The GDI was positively correlated with height and negatively correlated with weight. To our knowledge, this has not been reported in other studies. It seems conceivable that increased height and leg length is positively correlated with walking speed, and there is evidence that kinematics and kinetics are speed-dependent [10-12]. The negative influence of increased weight could be explained by overweight, complicating gait pattern in some individuals.

In this study, age or gender did not correlate with the GDI. As far as we know, this has not been reported earlier. However, Rutz et al. showed that age and gender did not significantly affect the outcome after surgery on Gait Profile Score (GPS) [8].

Children with CP reach a plateau in their motor development at around 7 years of age [13, 14]. The patients included in our study had a mean age of 9.7 years (SD 3.4) and would, thus, be expected to have reached a stable level of gross motor function. If confirmed by other studies, the notion that the GDI is independent of age may be helpful in the long-term follow-up of patients.

The patient cohort was not selected and showed a clear predominance of males (77 of 132).
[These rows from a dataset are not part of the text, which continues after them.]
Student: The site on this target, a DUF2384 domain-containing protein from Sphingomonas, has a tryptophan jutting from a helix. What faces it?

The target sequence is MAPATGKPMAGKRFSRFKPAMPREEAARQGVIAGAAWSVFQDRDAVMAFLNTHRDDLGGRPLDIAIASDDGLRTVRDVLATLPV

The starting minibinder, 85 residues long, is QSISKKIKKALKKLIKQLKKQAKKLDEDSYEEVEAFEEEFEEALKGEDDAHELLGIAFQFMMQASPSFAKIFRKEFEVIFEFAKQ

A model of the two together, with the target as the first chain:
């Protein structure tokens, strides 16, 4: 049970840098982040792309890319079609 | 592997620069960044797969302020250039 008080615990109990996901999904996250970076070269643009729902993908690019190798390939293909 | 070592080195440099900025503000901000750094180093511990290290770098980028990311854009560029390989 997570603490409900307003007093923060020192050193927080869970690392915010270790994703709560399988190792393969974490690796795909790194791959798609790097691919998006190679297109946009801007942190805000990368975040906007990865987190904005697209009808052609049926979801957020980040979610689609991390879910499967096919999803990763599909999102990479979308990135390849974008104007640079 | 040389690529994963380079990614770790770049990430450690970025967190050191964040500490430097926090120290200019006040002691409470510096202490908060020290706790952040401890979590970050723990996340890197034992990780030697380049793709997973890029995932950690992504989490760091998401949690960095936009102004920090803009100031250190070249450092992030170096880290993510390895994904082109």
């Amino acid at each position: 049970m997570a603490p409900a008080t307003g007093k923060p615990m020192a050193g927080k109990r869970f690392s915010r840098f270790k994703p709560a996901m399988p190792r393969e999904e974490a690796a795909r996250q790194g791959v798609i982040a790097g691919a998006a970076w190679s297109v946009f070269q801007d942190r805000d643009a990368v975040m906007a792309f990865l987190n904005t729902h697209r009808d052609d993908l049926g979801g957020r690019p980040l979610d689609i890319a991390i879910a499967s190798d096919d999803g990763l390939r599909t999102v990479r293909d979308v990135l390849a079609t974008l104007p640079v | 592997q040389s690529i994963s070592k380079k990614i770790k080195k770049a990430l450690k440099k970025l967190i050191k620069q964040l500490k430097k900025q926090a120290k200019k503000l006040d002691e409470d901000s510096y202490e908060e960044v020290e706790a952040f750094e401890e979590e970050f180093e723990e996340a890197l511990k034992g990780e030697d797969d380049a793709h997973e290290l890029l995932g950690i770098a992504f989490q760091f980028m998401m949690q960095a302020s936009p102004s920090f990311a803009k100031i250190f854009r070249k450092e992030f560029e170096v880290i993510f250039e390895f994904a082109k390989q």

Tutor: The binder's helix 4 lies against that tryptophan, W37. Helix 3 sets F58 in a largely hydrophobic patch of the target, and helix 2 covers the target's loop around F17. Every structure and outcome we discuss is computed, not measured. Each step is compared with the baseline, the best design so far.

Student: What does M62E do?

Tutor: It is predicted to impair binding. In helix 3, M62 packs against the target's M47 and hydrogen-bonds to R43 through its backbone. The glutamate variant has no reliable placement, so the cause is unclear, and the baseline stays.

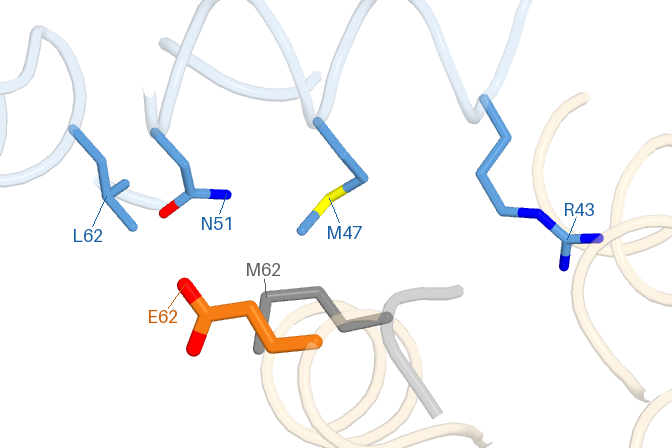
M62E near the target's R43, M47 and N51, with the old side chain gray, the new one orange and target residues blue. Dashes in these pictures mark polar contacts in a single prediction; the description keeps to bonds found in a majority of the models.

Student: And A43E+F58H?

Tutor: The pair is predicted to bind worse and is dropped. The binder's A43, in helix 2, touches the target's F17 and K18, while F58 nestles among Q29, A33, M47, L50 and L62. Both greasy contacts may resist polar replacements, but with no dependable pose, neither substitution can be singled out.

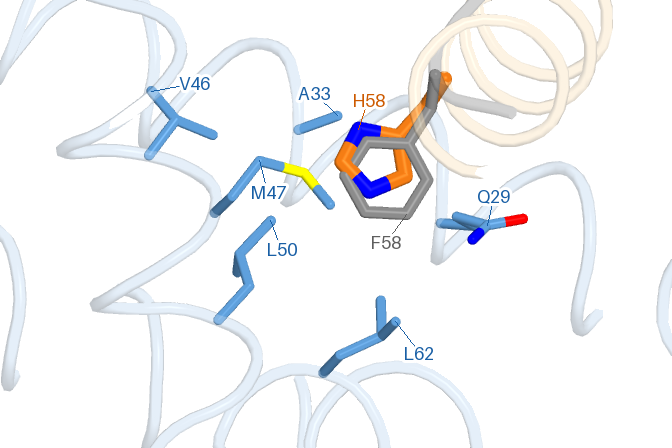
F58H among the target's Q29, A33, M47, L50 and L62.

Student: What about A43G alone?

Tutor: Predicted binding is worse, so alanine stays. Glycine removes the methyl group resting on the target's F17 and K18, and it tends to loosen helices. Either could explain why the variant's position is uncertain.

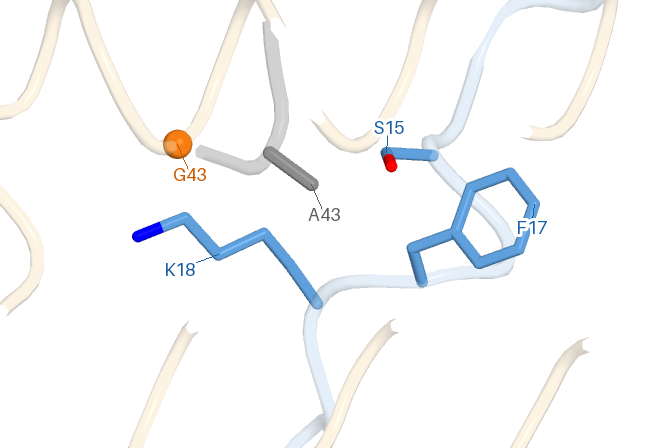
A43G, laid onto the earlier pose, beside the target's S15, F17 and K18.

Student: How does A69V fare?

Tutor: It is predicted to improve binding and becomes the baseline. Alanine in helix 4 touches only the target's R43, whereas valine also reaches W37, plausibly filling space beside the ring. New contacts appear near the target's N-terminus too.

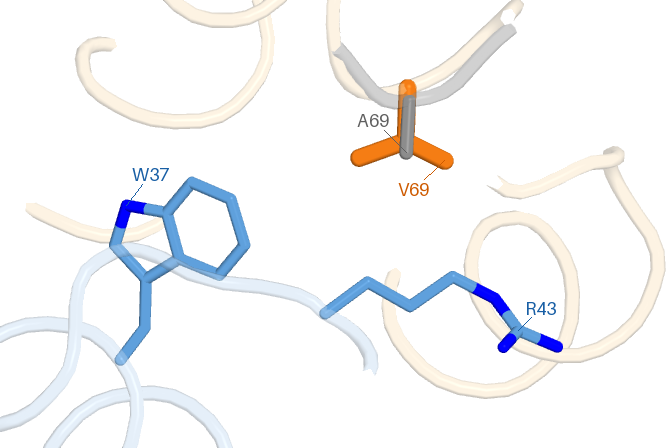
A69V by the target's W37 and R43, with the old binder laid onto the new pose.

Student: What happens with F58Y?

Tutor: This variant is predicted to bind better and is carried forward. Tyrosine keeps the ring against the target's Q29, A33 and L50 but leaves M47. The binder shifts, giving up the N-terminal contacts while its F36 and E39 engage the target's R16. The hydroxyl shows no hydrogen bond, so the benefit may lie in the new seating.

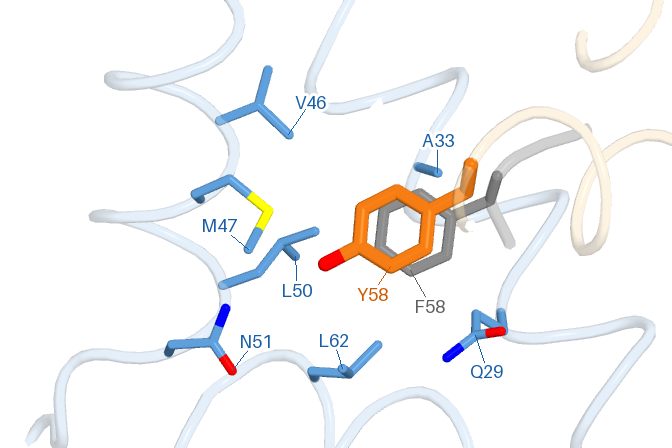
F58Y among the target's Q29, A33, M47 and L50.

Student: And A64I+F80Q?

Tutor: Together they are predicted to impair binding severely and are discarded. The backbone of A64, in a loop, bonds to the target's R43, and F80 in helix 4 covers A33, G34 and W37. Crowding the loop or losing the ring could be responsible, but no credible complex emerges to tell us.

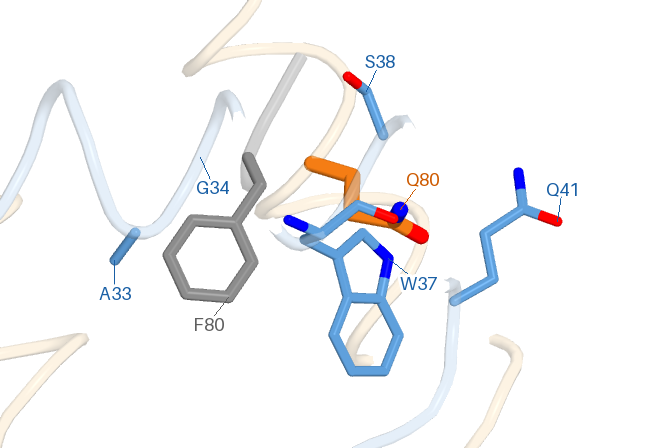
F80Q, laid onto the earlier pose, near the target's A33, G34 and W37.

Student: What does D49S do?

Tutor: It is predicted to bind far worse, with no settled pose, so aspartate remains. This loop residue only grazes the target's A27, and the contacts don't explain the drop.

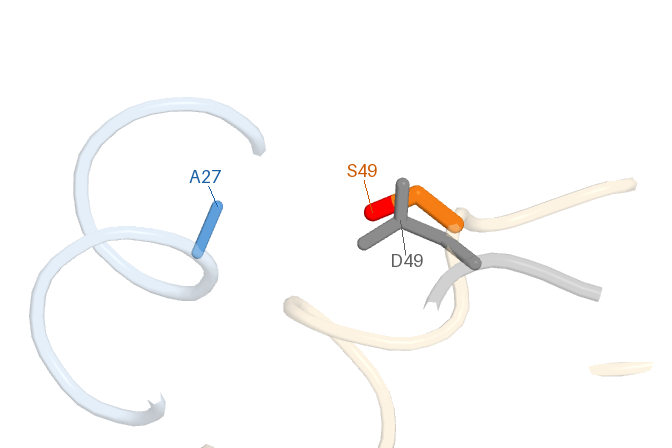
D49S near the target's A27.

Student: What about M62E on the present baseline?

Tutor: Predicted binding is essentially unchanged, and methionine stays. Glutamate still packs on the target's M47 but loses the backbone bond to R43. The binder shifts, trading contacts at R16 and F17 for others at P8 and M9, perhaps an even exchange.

This is in line with epidemiological studies that demonstrate an unexplained male preponderance in all CP subclasses except ataxia [15].

The kinematic variables presented in this study showed more deviation in patients with spastic bilateral CP in GMFCS levels II and III, especially in knee and hip flexion (crouch gait). As expected, these patients also had lower GDI. This indicates that the GDI corresponds with reduced walking ability and increased GMFCS level.

Although the gait pattern is obviously quite variable among children with CP [16, 17], this study does not demonstrate any significant influence on the GDI by CP subclass itself, only by GMFCS level.

Conclusion

In conclusion, our study indicates that calculation of the Gait Deviation Index (GDI) is a useful tool to characterise walking difficulties in children with spastic cerebral palsy (CP). The GDI is strongly associated with the Gross Motor Function Classification System (GMFCS) level. There was no significant influence of age, gender and CP subclass (bilateral and unilateral CP) on the GDI in our patient group, whereas height and weight had a slight impact.